Molecular basis for inherited mitochondrial disease
Mitochondrial diseases are genetic conditions affecting around 1 in 5,000 of the population of the UK. Since mitochondria are key players in the metabolism of energy, mitochondrial disorders mostly affect the organs of the body that require a great deal of energy, such as the nervous system, the heart and skeletal muscle. These disorders therefore result in severe disability and significantly reduced lifespan. However, mitochondrial diseases can present with a wide variety of symptoms, making the task of identifying the underlying causes correspondingly harder.
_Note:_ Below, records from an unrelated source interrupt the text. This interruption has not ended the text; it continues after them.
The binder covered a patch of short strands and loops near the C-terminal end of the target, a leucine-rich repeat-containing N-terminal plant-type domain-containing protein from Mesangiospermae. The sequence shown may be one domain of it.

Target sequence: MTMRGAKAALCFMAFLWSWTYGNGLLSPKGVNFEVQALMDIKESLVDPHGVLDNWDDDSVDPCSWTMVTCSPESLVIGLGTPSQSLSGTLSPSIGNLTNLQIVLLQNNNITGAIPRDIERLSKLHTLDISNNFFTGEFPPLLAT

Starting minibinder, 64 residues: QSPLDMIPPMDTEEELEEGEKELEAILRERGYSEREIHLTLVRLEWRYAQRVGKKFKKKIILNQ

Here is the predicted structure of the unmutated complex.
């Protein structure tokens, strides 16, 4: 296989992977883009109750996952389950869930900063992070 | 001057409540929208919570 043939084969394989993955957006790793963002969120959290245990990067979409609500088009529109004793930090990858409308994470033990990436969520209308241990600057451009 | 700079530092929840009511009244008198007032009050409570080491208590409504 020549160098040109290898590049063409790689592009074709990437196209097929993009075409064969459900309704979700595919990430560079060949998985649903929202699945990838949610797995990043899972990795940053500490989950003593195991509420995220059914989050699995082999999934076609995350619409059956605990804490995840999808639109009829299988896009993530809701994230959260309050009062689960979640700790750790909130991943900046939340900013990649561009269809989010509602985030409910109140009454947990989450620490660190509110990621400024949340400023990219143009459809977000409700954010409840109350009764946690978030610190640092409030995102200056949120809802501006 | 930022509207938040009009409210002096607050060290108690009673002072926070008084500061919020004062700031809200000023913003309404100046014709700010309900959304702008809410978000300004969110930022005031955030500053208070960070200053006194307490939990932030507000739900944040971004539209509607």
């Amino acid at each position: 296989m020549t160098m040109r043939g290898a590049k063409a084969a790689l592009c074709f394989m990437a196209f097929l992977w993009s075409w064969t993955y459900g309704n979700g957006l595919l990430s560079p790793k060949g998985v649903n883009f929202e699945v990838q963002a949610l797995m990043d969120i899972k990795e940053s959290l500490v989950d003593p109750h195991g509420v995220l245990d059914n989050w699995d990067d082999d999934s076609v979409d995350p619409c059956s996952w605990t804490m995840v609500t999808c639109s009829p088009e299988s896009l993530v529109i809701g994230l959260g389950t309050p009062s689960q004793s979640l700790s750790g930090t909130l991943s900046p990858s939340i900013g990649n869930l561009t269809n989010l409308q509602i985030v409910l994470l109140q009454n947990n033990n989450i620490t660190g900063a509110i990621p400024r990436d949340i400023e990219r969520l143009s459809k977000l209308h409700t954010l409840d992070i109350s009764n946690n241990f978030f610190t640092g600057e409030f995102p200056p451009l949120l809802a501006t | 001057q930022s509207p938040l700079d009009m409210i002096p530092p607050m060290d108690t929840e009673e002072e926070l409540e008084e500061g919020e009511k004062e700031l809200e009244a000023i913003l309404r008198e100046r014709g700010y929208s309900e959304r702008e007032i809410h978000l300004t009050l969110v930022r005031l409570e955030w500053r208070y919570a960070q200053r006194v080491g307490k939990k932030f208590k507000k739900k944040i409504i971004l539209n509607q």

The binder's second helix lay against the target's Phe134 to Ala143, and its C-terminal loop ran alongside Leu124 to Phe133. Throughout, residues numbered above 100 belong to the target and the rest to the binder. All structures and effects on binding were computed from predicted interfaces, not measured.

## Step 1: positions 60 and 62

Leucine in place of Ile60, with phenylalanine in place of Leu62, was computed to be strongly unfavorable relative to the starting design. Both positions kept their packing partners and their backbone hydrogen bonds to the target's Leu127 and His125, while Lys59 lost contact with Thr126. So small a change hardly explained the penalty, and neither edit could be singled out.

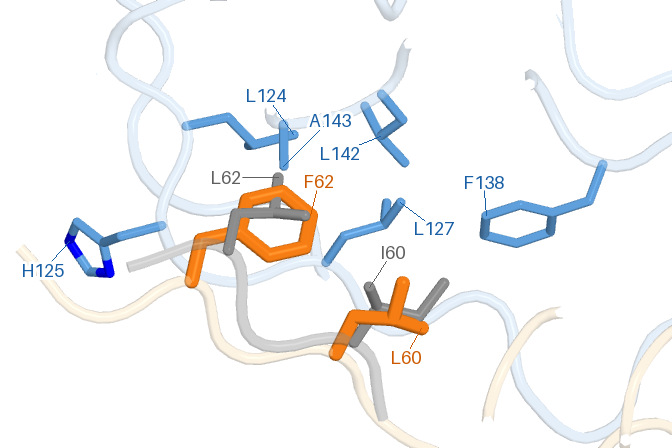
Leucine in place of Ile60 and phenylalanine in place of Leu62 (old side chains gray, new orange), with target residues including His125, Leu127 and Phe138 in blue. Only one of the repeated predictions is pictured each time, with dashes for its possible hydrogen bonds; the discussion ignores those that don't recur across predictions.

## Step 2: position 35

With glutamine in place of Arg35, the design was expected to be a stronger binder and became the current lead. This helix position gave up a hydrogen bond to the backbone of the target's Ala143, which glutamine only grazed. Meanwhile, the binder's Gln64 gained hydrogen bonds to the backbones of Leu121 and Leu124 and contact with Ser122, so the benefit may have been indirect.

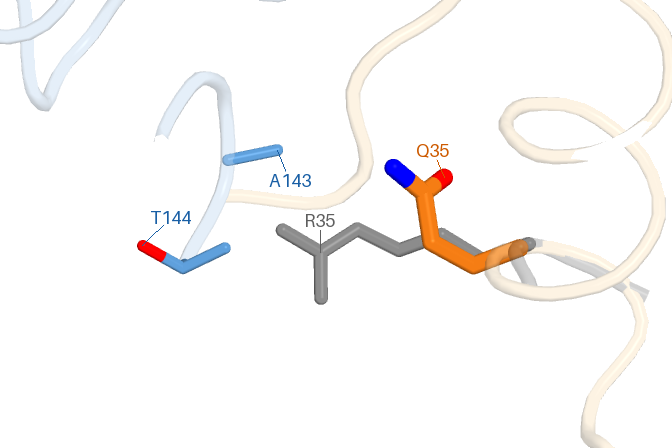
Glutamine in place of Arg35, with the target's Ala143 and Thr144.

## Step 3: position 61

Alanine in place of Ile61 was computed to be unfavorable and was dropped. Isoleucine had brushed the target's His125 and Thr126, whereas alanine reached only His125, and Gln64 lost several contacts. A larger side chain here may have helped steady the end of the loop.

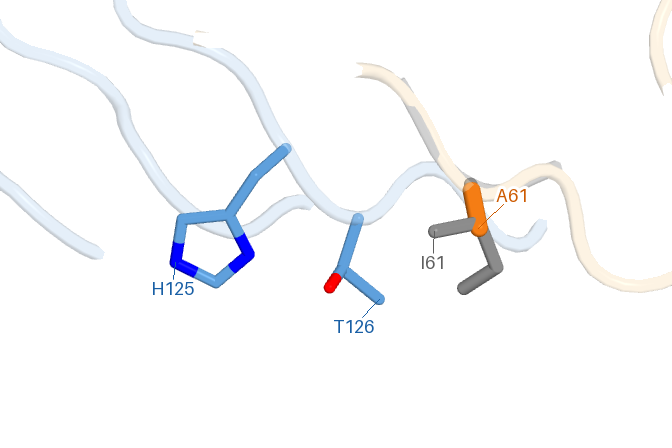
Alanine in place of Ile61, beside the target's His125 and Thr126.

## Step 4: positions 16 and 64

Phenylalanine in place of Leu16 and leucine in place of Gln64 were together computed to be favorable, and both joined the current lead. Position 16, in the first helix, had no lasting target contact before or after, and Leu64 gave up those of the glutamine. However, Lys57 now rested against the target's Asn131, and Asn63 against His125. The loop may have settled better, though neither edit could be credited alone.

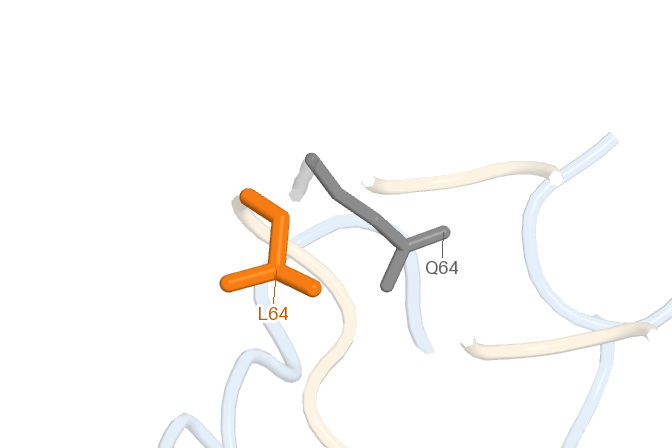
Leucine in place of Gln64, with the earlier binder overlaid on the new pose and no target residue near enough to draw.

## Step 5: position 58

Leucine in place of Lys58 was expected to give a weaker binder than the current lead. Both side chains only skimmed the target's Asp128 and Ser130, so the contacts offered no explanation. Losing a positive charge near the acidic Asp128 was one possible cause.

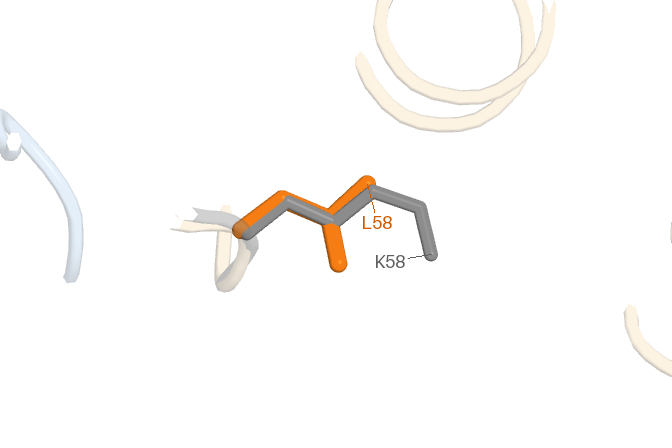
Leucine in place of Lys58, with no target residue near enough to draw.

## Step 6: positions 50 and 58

As a consequence, it is extremely difficult to treat mitochondrial disease, or even to identify a suitable therapeutic approach.
Using new high-throughput DNA sequencing techniques we are identifying the genes and proteins involved in the group of diseases caused by defects in the mitochondrial energy-supplying (oxidative phosphorylation) pathway . Using the SILAC method of quantitative proteomics in collaboration with the Unit's Mass Spectrometry Facility, we are characterizing the molecular basis of the interactions and function of those we have identified over the last five years. These insights, along with a careful analysis of the pathological and physiological features of the conditions are providing clues that allow us to propose and test novel therapeutic strategies for this currently intractable group of diseases.
There is an urgent need for effective therapies for mitochondrial disease. We are focusing our efforts on two main strategies, resulting from our expanding knowledge of the molecular mechanisms of disease and on the pathways that control mitochondrial homeostasis: (i) activation of mitochondrial biogenesis and (ii) AAV-mediated gene replacement.